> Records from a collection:
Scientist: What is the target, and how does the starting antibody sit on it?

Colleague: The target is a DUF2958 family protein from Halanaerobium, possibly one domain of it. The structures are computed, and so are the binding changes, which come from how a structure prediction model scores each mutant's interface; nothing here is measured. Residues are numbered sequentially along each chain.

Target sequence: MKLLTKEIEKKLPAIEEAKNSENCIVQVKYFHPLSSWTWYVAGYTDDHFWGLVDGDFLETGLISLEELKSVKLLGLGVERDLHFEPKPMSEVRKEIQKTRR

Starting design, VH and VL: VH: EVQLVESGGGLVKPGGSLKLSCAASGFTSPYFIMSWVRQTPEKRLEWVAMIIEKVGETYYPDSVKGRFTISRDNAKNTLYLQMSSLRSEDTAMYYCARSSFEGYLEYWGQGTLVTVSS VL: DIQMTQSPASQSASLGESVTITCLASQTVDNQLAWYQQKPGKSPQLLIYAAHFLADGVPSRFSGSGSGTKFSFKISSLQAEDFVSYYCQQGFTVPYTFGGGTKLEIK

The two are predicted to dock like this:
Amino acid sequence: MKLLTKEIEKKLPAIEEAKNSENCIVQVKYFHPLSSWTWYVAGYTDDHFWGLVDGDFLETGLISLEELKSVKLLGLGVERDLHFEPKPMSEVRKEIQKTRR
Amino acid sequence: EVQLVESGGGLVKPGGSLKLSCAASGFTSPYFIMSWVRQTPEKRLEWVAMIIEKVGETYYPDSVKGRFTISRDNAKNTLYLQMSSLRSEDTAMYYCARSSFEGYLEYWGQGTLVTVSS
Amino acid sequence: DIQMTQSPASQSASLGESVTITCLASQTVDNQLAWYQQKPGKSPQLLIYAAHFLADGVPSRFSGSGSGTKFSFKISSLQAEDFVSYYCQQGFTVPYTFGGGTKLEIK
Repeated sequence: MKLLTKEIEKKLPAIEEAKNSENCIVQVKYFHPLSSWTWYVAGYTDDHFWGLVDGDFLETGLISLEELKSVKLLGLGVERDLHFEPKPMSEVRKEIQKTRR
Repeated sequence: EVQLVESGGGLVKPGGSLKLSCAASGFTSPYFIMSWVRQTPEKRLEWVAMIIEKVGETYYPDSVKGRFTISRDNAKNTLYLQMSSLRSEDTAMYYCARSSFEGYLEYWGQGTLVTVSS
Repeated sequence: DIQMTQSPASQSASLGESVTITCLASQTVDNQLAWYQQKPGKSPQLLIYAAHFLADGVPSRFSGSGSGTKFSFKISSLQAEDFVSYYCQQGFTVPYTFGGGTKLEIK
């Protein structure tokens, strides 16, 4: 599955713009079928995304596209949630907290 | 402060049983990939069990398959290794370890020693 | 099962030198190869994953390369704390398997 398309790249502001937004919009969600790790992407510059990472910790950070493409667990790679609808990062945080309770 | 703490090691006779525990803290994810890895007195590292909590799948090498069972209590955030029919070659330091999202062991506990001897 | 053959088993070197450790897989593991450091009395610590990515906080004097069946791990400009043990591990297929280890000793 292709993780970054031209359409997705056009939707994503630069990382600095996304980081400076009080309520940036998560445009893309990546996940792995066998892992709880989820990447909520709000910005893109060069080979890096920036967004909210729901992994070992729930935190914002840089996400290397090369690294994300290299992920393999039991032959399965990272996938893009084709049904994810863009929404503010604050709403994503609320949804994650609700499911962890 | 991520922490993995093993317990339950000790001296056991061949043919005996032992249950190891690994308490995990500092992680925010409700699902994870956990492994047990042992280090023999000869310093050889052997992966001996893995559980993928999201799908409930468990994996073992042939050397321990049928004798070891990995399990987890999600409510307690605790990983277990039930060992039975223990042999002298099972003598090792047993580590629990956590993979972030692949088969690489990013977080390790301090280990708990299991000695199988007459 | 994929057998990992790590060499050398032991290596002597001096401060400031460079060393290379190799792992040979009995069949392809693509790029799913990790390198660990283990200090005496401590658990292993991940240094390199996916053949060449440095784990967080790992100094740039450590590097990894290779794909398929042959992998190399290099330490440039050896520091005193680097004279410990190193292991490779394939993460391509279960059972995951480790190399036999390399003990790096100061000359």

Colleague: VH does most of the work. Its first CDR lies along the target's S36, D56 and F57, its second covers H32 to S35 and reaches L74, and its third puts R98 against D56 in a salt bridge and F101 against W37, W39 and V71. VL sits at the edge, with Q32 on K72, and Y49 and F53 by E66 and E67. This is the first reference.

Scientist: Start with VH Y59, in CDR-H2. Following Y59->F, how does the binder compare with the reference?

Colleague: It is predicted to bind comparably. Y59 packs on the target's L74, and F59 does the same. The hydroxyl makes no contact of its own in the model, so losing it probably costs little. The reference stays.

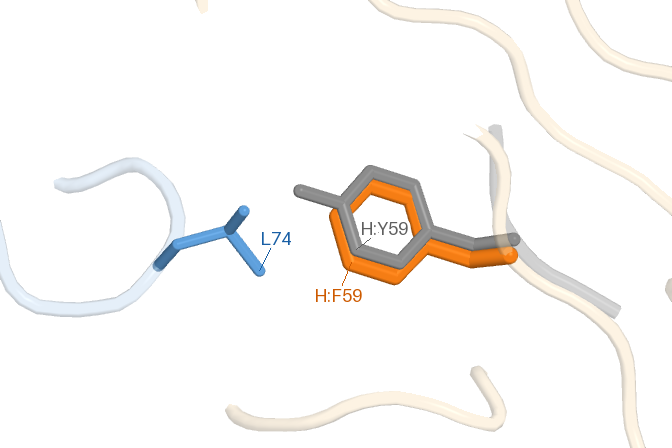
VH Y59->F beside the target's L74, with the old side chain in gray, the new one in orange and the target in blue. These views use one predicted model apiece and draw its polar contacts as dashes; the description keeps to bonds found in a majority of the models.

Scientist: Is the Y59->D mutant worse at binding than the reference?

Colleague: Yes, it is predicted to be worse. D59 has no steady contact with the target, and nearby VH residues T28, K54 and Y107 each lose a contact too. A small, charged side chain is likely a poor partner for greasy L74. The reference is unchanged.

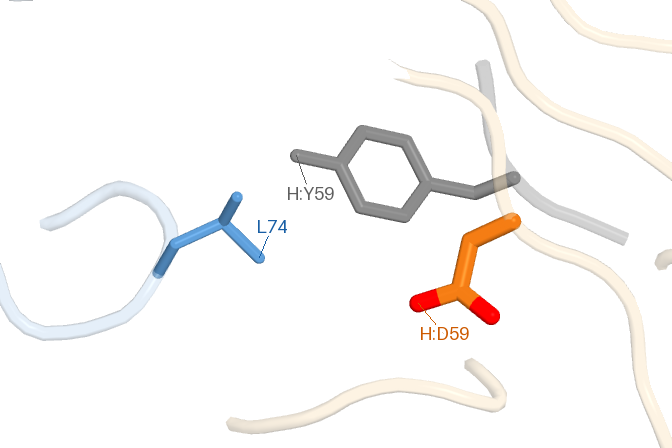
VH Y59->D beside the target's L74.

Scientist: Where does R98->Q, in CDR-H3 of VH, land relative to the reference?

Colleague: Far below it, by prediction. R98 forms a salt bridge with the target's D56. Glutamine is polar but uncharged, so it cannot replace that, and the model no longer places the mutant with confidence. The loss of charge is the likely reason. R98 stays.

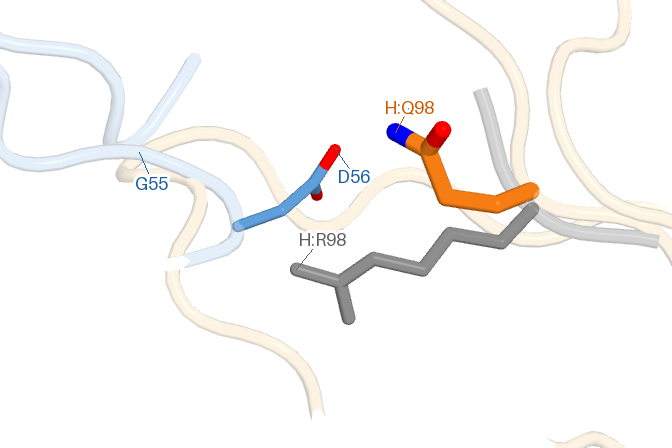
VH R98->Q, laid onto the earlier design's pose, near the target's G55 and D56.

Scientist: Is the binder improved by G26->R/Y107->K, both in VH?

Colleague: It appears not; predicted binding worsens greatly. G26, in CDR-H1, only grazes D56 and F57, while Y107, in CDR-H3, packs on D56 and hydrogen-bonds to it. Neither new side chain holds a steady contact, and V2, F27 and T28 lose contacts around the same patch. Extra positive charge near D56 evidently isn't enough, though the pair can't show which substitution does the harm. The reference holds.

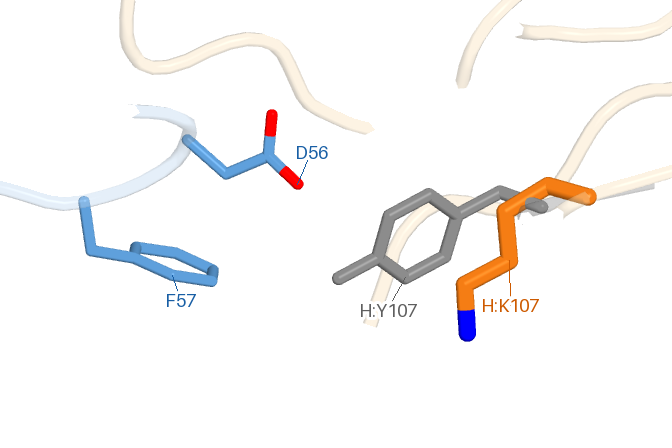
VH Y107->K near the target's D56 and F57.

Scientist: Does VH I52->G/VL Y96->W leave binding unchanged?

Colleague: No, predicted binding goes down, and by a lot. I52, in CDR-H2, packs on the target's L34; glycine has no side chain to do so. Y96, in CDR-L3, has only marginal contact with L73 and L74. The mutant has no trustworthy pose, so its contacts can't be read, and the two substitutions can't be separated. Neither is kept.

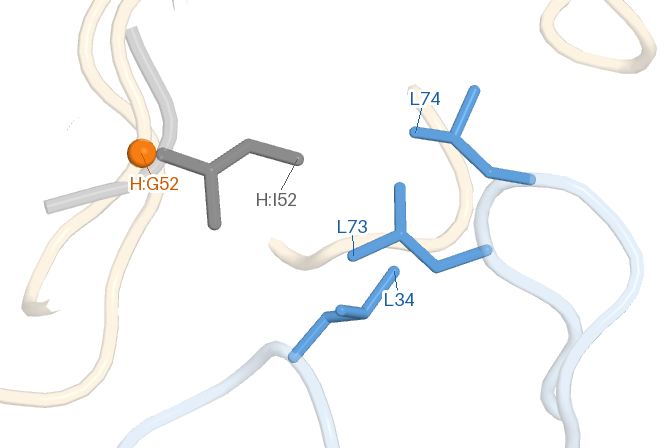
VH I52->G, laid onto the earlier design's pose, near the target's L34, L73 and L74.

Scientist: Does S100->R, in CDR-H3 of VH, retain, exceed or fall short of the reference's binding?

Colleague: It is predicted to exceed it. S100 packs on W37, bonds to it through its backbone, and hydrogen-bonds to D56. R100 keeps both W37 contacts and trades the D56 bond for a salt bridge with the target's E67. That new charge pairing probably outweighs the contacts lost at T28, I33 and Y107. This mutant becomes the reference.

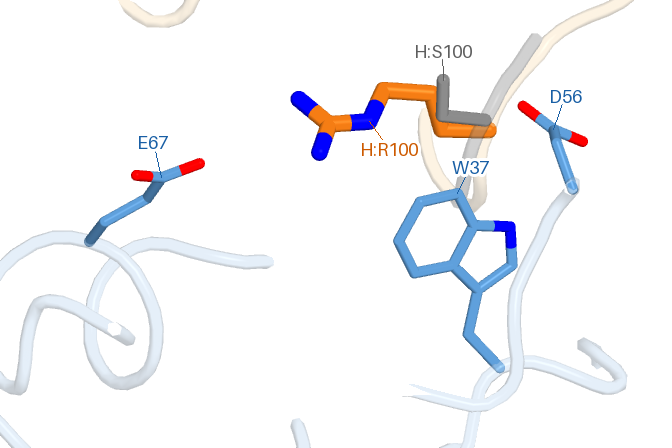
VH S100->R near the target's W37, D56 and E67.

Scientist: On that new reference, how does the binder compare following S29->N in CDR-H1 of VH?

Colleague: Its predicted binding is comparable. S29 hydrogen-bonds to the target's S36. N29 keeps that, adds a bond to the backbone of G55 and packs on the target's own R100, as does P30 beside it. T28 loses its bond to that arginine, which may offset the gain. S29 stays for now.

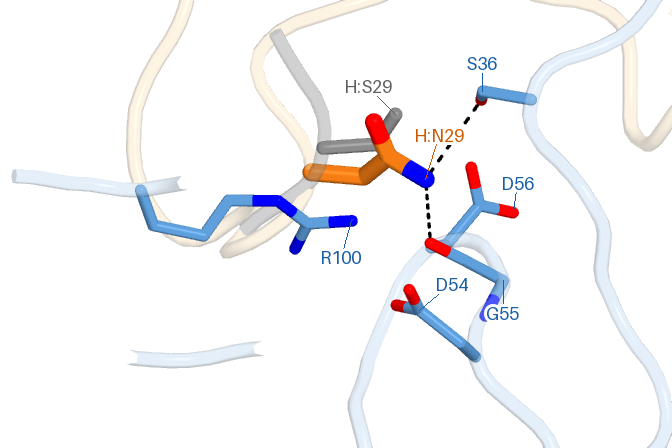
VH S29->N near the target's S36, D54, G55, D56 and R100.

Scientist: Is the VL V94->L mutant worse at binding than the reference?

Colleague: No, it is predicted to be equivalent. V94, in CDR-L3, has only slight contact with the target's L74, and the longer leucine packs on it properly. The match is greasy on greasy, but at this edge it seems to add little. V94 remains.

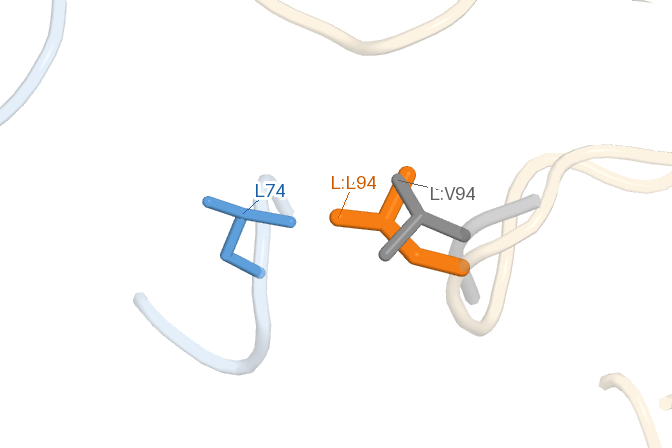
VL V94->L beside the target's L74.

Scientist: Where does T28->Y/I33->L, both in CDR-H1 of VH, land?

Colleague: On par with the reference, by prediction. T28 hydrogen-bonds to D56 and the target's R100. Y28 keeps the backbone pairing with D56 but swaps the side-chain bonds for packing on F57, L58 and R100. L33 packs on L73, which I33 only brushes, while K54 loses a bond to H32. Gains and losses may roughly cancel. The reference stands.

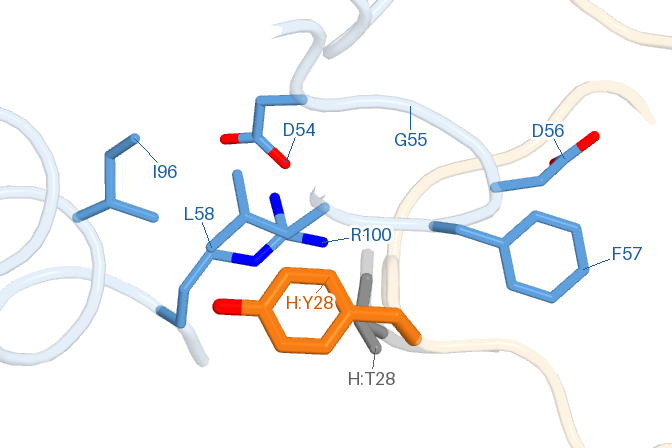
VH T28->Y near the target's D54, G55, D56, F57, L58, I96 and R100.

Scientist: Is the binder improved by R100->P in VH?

> WORK INSTRUCTIONS: Would you filter the entries above and keep each line that has the word "backbone"?

> COMPLETED EXERCISE:
Colleague: It is predicted to exceed it. S100 packs on W37, bonds to it through its backbone, and hydrogen-bonds to D56. R100 keeps both W37 contacts and trades the D56 bond for a salt bridge with the target's E67. That new charge pairing probably outweighs the contacts lost at T28, I33 and Y107. This mutant becomes the reference.
Colleague: Its predicted binding is comparable. S29 hydrogen-bonds to the target's S36. N29 keeps that, adds a bond to the backbone of G55 and packs on the target's own R100, as does P30 beside it. T28 loses its bond to that arginine, which may offset the gain. S29 stays for now.
Colleague: On par with the reference, by prediction. T28 hydrogen-bonds to D56 and the target's R100. Y28 keeps the backbone pairing with D56 but swaps the side-chain bonds for packing on F57, L58 and R100. L33 packs on L73, which I33 only brushes, while K54 loses a bond to H32. Gains and losses may roughly cancel. The reference stands.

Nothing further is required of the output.